- **EXTRACTED MATERIAL**
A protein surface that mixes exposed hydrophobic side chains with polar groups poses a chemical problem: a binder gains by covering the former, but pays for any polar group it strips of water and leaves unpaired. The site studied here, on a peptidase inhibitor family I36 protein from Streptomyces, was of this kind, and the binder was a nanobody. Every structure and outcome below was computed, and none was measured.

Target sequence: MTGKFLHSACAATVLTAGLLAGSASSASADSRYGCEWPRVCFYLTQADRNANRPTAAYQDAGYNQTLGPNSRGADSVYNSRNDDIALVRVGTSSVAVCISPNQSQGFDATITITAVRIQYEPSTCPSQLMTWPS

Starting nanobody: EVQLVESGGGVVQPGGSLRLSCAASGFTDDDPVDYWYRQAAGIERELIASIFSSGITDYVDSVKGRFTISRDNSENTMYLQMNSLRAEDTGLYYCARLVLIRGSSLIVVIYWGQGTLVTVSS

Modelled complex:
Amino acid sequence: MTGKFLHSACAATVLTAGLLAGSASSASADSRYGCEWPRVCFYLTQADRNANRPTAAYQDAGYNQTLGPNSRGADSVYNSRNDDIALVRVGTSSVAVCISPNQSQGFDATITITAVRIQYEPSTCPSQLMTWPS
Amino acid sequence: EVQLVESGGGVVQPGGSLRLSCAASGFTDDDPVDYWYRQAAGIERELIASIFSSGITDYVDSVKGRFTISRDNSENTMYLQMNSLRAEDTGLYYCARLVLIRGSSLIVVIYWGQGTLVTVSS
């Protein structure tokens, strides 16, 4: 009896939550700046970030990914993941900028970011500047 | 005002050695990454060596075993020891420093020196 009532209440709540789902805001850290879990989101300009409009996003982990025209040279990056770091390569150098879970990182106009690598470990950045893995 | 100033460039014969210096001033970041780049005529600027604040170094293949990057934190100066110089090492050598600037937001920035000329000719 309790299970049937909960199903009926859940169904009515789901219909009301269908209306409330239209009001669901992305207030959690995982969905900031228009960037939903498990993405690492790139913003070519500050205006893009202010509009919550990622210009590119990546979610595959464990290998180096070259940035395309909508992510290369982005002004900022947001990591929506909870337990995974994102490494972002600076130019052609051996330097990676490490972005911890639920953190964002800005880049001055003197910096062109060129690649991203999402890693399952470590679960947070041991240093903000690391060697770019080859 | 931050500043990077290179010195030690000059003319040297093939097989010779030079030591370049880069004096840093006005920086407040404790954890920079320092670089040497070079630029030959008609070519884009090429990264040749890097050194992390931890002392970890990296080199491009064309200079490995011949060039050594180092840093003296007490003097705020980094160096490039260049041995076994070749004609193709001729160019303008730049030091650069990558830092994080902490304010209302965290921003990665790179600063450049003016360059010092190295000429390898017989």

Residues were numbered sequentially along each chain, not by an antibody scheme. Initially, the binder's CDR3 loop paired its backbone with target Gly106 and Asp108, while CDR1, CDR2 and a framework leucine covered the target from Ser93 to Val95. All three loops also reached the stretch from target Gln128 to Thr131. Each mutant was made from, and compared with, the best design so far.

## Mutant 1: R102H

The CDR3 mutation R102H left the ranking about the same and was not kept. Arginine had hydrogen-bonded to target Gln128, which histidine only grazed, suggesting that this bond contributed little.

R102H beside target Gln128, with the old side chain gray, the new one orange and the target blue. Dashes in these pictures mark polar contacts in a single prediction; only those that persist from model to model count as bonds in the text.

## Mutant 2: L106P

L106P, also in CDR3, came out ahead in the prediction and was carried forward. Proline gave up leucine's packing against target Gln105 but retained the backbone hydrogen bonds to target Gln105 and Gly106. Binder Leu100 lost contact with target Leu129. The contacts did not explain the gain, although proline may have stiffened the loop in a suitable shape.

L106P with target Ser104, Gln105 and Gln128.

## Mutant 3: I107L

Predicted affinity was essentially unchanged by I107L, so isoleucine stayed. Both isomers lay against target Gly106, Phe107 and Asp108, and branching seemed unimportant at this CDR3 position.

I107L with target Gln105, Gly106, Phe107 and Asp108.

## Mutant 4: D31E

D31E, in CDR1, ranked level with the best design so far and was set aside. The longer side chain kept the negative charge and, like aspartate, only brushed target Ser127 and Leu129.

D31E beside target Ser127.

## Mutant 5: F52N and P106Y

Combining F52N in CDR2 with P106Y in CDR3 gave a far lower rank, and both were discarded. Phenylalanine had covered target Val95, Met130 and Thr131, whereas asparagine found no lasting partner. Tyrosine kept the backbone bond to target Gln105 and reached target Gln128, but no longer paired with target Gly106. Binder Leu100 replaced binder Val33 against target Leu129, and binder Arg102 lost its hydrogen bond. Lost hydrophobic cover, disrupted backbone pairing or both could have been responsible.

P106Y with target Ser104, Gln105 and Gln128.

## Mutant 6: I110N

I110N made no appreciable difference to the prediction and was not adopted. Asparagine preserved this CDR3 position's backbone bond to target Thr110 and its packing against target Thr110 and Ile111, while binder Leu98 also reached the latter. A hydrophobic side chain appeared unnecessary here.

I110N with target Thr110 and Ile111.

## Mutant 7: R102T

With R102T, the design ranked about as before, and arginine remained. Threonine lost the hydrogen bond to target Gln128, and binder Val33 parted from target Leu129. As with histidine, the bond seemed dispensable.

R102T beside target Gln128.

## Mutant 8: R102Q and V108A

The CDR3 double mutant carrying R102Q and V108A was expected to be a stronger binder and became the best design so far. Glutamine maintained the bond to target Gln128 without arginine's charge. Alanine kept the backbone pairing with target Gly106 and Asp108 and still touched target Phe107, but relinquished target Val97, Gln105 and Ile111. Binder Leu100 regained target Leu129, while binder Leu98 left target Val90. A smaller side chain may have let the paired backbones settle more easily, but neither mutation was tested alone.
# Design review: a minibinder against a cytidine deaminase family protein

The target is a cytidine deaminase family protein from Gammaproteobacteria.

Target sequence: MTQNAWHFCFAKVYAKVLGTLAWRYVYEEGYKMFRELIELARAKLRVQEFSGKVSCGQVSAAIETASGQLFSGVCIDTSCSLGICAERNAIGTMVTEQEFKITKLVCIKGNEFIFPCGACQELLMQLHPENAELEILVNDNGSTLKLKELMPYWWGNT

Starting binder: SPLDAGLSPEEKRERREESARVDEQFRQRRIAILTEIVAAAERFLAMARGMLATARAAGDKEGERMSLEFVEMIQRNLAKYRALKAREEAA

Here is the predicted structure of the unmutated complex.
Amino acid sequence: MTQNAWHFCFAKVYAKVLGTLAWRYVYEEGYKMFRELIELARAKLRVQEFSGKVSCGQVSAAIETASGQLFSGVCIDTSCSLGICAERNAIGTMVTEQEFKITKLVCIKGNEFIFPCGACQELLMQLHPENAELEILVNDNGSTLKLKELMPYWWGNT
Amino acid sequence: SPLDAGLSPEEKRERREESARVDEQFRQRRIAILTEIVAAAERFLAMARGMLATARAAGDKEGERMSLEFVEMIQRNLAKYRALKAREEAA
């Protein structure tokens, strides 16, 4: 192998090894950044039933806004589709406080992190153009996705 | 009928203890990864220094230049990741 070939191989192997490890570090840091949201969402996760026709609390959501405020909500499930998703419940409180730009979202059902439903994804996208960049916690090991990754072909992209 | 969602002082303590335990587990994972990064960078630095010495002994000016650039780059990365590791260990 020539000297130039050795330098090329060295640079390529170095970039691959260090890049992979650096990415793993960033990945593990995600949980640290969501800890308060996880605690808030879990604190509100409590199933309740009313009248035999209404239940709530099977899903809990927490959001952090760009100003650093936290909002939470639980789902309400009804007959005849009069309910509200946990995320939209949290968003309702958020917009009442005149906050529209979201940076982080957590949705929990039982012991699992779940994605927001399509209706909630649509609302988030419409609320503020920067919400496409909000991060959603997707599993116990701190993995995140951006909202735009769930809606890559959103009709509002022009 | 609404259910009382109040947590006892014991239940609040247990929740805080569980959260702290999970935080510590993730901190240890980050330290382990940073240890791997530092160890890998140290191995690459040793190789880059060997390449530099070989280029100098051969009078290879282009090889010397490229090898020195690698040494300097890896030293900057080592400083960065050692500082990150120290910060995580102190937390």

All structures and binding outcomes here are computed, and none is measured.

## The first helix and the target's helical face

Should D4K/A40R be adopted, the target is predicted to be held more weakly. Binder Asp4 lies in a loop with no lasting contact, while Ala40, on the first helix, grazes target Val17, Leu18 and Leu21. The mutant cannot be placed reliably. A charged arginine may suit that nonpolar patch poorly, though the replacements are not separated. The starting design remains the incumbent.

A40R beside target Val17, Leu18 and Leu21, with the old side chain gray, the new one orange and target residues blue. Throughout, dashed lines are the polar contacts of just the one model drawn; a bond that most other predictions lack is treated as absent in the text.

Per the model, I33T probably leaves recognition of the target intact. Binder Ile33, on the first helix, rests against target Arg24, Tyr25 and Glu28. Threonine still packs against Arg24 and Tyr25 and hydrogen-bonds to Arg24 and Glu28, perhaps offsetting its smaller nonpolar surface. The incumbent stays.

- **HOW TO COMPLETE THIS TASK**
Your answer should consist solely of the lines above from the line with "## Mutant 2: L106P" to the line with "## Mutant 5: F52N and P106Y", both included, reproduced exactly.

- **SOLUTION TO THIS TASK**
## Mutant 2: L106P

L106P, also in CDR3, came out ahead in the prediction and was carried forward. Proline gave up leucine's packing against target Gln105 but retained the backbone hydrogen bonds to target Gln105 and Gly106. Binder Leu100 lost contact with target Leu129. The contacts did not explain the gain, although proline may have stiffened the loop in a suitable shape.

L106P with target Ser104, Gln105 and Gln128.

## Mutant 3: I107L

Predicted affinity was essentially unchanged by I107L, so isoleucine stayed. Both isomers lay against target Gly106, Phe107 and Asp108, and branching seemed unimportant at this CDR3 position.

I107L with target Gln105, Gly106, Phe107 and Asp108.

## Mutant 4: D31E

D31E, in CDR1, ranked level with the best design so far and was set aside. The longer side chain kept the negative charge and, like aspartate, only brushed target Ser127 and Leu129.

D31E beside target Ser127.

## Mutant 5: F52N and P106Y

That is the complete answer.